Greenpeace in azione in tutto il mondo con un messaggio per Siemens: “Salva il cuore dell’Amazzonia!”
Questa opera, la più grande tra le 43 dighe previste sul fiume amazzonico Tapajós, potrebbe sommergere 400 chilometri quadri di foresta pluviale incontaminata, portando inoltre alla deforestazione di un’area di 2.200 chilometri quadri per la costruzione di strade e infrastrutture necessarie alla realizzazione della diga. Un grave pericolo per la biodiversità della regione, che priverebbe gli indigeni Munduruku e le comunità tradizionali delle loro terre e dei loro mezzi di sussistenza.
Più di 20 attivisti di Greenpeace hanno protestato presso la sede della Siemens a Vienna, Austria contro potenziale coinvolgimento della società nella distruttivo São Luiz do Tapajós diga in Amazzonia. Lo striscione è composto da due ingressi per i lavoratori dipendenti che, per passare, dovranno decidere: attraverso la “distruzione” o “protezione”.
L’organizzazione ambientalista, supportata da un milione di persone che hanno aderito all’appello, chiede inoltre a Siemens – una delle poche aziende a livello mondiale in grado di realizzare turbine idroelettriche per mega dighe – di assumere una posizione netta contro la distruzione della foresta, ed esprimersi in favore del rispetto dei diritti delle popolazioni indigene, dichiarando pubblicamente che non parteciperà al progetto di costruzione della mega-diga di São Luiz do Tapajós.

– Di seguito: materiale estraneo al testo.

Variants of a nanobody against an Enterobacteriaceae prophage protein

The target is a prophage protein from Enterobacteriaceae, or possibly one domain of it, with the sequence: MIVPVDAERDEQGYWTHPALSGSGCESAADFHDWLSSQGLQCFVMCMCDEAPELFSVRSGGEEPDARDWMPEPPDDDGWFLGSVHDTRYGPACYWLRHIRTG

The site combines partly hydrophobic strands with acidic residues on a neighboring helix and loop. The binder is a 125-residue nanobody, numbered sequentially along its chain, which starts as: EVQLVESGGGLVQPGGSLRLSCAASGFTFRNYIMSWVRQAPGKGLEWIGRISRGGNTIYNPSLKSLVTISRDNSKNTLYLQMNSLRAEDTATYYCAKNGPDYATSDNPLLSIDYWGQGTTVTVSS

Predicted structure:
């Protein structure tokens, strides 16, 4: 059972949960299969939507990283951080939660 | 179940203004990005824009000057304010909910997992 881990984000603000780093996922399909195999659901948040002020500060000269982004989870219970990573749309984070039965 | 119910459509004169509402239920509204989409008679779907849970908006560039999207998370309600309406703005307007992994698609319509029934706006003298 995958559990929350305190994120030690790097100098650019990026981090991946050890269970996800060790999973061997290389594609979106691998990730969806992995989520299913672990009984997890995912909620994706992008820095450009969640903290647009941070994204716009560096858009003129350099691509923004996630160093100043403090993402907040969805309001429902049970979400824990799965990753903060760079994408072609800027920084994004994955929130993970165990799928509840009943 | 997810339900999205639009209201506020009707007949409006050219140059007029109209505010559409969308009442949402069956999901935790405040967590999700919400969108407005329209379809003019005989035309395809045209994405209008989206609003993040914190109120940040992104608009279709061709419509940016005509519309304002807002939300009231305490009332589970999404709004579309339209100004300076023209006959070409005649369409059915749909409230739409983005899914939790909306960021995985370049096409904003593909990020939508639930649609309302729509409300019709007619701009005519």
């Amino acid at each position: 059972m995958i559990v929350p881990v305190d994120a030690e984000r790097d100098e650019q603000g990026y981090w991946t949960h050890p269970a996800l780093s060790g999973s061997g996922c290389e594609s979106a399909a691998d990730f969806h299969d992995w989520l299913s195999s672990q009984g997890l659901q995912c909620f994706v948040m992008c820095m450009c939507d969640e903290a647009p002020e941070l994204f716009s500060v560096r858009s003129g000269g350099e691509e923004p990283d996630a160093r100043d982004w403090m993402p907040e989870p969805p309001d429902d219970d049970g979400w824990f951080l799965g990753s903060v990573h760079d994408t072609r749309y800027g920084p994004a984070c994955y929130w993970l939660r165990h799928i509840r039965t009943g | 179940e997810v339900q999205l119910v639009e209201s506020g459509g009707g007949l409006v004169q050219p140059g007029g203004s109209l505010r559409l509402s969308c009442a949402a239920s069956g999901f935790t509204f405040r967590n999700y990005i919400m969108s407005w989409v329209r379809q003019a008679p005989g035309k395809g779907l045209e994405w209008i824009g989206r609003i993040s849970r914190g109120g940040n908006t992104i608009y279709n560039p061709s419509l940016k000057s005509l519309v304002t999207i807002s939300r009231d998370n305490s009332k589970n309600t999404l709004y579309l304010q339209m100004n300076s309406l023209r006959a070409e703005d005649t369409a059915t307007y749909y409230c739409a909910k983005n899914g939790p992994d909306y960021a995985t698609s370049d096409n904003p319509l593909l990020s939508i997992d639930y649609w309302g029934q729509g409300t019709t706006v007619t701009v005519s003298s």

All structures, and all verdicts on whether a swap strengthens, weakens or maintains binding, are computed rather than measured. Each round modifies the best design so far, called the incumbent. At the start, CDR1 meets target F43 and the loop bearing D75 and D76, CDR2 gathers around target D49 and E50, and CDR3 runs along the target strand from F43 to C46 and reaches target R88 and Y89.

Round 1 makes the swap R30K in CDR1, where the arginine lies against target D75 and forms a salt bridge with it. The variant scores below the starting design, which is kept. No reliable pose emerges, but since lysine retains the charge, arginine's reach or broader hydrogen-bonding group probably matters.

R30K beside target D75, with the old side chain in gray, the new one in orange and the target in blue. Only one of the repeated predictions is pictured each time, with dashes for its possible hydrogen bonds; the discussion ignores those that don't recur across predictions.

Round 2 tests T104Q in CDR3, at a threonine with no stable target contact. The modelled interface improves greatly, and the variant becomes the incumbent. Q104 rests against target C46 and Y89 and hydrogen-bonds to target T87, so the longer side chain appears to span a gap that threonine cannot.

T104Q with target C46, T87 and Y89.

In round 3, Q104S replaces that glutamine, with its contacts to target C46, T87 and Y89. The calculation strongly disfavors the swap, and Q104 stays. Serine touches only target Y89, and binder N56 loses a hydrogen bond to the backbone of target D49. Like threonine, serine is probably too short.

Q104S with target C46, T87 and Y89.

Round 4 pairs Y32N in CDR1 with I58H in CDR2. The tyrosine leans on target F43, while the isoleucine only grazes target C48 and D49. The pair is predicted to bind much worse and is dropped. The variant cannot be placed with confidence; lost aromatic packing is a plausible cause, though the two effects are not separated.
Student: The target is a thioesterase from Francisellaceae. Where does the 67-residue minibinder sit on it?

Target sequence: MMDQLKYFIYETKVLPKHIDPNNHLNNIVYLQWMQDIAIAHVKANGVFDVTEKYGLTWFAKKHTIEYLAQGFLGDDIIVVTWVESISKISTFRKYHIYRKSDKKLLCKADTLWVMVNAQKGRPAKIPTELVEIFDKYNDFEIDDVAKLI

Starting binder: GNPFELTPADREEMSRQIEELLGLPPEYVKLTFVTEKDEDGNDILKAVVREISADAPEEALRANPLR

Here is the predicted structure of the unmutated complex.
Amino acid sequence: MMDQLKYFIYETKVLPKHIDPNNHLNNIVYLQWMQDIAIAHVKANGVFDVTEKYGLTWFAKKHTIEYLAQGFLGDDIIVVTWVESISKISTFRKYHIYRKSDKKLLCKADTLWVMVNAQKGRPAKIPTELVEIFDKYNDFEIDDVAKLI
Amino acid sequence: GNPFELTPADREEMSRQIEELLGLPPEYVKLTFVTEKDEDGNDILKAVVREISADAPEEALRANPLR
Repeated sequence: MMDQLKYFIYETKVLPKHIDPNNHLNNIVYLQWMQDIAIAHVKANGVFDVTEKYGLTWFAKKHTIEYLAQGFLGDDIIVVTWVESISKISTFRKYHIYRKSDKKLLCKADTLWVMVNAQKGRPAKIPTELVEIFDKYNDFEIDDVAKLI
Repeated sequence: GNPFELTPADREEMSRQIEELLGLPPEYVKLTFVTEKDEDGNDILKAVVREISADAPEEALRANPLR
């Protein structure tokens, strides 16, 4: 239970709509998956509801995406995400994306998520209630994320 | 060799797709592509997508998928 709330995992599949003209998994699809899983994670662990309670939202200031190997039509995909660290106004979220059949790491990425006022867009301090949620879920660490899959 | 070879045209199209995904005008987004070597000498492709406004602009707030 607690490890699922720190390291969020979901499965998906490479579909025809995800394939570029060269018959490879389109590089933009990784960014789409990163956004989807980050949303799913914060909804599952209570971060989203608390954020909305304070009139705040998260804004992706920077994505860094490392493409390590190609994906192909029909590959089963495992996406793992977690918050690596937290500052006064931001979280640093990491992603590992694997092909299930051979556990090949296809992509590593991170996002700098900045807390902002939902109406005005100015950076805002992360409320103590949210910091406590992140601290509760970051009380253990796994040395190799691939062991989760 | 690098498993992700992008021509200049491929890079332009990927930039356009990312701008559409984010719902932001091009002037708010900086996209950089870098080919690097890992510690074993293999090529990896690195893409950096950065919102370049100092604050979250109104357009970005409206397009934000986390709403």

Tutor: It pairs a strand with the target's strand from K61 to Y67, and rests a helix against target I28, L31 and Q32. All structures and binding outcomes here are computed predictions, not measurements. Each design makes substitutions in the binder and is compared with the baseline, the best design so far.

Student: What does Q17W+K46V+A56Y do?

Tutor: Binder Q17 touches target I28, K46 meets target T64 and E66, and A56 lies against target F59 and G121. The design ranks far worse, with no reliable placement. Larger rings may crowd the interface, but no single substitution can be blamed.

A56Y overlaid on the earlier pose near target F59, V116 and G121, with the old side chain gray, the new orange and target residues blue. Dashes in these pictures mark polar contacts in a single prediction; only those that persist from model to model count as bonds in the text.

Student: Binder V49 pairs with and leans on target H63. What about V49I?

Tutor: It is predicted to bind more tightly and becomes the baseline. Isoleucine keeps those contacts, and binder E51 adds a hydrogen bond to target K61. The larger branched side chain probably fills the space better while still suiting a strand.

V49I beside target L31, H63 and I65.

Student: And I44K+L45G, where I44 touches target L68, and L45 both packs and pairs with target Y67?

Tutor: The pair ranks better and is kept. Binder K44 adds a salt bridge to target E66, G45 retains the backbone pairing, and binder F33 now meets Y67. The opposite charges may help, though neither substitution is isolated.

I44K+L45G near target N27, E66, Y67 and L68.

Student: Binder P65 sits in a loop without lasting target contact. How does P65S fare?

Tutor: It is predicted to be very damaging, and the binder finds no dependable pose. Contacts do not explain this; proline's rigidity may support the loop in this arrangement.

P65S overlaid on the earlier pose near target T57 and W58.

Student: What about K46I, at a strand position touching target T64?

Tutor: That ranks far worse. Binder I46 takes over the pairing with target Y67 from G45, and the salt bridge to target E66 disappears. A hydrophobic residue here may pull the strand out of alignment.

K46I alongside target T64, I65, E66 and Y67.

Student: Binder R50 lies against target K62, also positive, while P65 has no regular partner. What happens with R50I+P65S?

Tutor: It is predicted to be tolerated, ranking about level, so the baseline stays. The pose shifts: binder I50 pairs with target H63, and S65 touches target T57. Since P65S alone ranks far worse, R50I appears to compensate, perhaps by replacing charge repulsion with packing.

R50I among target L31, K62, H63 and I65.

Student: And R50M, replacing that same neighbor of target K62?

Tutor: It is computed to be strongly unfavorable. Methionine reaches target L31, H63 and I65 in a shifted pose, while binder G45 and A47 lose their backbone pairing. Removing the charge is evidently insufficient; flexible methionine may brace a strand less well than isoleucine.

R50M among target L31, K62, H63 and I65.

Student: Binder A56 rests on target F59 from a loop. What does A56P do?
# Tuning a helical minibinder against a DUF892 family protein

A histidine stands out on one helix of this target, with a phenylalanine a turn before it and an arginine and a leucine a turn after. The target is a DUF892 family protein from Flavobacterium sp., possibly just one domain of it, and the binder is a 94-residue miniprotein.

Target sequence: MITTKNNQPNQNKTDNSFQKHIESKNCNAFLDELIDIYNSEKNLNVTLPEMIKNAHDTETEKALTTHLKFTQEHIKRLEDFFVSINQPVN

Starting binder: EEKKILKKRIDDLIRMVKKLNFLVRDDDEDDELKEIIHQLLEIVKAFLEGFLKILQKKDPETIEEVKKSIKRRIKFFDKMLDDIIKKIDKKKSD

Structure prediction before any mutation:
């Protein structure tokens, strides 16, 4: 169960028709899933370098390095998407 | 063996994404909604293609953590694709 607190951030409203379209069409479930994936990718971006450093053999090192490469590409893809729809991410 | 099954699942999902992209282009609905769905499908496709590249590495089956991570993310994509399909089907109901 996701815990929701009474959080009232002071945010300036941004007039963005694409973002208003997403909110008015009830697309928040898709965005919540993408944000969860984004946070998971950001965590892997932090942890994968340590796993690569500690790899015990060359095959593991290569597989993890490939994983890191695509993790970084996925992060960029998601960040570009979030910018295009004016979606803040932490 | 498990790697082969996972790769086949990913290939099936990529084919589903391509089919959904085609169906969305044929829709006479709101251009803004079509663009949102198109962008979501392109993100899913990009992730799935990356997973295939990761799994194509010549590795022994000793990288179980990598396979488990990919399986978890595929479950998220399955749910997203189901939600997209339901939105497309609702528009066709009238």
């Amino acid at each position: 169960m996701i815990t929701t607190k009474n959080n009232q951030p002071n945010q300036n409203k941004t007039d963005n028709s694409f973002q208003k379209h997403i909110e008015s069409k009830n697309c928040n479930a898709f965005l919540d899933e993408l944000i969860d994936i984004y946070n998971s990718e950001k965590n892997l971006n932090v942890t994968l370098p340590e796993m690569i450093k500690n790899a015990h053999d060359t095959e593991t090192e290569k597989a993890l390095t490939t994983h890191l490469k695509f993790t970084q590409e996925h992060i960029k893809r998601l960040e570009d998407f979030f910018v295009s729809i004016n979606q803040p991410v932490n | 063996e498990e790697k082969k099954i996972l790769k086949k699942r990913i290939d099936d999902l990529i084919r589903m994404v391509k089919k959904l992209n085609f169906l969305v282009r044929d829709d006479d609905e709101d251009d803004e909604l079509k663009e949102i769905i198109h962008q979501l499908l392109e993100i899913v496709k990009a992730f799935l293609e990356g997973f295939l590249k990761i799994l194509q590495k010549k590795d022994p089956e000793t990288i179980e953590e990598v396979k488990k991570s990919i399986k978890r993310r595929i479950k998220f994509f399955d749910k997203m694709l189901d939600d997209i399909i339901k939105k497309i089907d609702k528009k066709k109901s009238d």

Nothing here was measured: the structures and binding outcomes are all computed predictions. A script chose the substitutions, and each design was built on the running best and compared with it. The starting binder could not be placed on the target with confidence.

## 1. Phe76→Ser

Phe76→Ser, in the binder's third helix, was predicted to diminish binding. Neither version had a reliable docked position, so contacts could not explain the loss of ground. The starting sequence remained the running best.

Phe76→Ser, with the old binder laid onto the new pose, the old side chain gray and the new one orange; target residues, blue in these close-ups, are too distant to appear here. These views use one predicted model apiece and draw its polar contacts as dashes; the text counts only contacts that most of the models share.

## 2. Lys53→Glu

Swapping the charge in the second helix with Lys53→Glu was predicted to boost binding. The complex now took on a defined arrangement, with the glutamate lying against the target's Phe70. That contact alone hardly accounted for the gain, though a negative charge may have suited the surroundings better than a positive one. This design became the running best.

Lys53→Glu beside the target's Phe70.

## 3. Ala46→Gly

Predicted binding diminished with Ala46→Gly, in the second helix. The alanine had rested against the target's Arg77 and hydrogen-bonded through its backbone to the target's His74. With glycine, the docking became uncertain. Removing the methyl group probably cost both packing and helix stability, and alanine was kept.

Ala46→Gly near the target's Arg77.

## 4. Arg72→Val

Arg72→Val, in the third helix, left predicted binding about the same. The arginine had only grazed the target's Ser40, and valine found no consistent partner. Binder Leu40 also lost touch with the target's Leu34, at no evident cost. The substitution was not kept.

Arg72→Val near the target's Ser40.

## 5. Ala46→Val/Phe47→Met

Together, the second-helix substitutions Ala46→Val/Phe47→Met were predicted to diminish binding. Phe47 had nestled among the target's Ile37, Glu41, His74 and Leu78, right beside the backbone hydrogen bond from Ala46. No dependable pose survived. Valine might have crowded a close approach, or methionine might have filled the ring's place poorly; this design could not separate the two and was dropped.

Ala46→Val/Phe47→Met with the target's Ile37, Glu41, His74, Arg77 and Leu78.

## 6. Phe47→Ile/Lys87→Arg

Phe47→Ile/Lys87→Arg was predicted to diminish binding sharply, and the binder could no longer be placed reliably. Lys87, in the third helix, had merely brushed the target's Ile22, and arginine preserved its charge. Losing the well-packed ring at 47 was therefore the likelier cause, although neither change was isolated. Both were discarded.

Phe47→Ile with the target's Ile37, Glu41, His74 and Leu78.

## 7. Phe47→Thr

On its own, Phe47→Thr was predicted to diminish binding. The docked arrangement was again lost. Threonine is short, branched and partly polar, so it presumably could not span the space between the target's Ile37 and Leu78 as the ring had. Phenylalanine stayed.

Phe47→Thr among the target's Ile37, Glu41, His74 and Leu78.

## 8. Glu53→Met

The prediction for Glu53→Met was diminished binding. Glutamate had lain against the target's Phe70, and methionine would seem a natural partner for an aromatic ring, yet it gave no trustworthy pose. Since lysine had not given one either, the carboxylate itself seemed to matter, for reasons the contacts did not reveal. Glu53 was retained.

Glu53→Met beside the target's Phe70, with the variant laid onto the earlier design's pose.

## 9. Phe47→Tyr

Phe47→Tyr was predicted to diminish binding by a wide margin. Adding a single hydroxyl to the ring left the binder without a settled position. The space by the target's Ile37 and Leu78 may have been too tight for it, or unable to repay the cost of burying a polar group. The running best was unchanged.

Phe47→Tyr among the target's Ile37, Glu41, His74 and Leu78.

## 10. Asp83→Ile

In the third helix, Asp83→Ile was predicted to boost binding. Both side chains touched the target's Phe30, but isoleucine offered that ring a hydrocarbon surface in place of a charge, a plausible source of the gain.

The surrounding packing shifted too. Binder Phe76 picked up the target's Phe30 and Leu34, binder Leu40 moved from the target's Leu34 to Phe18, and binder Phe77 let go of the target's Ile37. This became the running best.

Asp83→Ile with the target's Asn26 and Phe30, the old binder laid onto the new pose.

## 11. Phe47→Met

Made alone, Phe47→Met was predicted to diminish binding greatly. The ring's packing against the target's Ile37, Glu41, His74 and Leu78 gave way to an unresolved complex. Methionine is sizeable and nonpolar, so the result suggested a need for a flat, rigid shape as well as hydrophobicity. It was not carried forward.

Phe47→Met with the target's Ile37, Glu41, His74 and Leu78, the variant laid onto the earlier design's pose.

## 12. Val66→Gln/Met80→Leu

«Lo scorso 7 luglio siamo entrati in azione anche in Italia, a Milano, per spingere Siemens a non replicare quanto fatto con la diga di Belo Monte, nota per il suo devastante impatto ambientale, e includere la protezione delle foreste nelle proprie innovative politiche di sostenibilità ambientale», dichiara Martina Borghi, campagna foreste di Greenpeace Italia. «Investire nello sviluppo di tecnologie capaci sfruttare il potenziale dell’energia solare ed eolica del Brasile sarebbe di gran lunga una mossa meno dannosa e più lungimirante», conclude.